● What this task involves: Return all lines of the data in which the string "design" occurs.

● Records for this exercise:
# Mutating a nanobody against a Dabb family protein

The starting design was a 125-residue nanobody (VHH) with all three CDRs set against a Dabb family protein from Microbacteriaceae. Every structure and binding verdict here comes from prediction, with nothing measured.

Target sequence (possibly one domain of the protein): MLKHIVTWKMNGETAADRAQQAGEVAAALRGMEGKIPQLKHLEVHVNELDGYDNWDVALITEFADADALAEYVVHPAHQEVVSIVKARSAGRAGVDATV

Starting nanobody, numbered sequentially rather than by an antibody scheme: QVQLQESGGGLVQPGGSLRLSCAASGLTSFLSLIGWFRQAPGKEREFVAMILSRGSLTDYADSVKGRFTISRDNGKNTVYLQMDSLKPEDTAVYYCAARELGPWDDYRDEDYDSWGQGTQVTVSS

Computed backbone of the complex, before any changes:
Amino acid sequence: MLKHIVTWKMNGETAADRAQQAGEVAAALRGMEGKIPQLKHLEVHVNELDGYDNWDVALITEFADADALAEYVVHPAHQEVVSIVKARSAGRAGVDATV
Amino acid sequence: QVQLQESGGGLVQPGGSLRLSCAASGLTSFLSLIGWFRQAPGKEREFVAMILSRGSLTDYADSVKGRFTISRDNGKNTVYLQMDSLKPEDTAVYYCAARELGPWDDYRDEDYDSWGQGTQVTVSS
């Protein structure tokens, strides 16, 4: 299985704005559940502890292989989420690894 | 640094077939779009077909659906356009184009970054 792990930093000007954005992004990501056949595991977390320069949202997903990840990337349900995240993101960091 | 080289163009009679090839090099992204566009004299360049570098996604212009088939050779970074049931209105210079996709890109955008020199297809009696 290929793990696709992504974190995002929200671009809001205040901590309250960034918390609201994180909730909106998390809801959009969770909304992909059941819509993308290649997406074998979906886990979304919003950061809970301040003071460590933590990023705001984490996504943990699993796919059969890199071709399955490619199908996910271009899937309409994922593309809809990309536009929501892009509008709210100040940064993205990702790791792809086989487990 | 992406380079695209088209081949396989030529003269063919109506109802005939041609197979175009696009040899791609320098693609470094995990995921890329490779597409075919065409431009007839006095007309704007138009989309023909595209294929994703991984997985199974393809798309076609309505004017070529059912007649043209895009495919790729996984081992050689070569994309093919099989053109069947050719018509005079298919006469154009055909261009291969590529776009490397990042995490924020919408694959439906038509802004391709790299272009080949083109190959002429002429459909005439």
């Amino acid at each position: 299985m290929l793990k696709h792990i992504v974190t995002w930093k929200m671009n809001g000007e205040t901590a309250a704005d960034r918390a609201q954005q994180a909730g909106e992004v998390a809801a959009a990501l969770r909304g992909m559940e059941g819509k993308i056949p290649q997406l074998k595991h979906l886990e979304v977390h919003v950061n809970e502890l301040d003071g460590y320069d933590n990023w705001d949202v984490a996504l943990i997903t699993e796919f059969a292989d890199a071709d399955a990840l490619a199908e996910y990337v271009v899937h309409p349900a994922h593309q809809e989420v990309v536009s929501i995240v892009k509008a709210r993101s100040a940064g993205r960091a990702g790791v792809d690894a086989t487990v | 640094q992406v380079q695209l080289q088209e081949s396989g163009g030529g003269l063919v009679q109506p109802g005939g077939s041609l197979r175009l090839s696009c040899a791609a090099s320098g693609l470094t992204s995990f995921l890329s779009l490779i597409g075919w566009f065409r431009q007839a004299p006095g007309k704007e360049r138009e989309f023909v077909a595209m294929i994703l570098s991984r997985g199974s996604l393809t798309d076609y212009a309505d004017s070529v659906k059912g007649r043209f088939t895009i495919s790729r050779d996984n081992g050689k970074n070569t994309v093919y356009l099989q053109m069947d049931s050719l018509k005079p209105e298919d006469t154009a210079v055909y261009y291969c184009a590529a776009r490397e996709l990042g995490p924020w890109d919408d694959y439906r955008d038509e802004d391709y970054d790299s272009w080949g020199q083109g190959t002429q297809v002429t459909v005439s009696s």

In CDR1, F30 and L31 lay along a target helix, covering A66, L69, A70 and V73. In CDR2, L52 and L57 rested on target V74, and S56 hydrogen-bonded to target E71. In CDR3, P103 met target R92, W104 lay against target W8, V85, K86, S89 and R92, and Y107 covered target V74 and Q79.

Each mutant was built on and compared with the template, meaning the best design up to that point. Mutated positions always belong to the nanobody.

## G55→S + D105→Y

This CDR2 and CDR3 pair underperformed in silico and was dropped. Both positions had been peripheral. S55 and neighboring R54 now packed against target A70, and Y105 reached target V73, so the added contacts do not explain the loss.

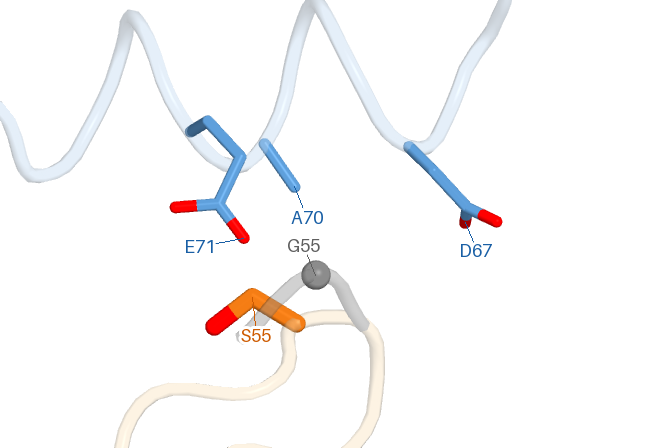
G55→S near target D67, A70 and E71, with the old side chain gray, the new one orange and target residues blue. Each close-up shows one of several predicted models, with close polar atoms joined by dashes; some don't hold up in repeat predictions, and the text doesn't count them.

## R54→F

● Result of the task:
The starting design was a 125-residue nanobody (VHH) with all three CDRs set against a Dabb family protein from Microbacteriaceae. Every structure and binding verdict here comes from prediction, with nothing measured.
Each mutant was built on and compared with the template, meaning the best design up to that point. Mutated positions always belong to the nanobody.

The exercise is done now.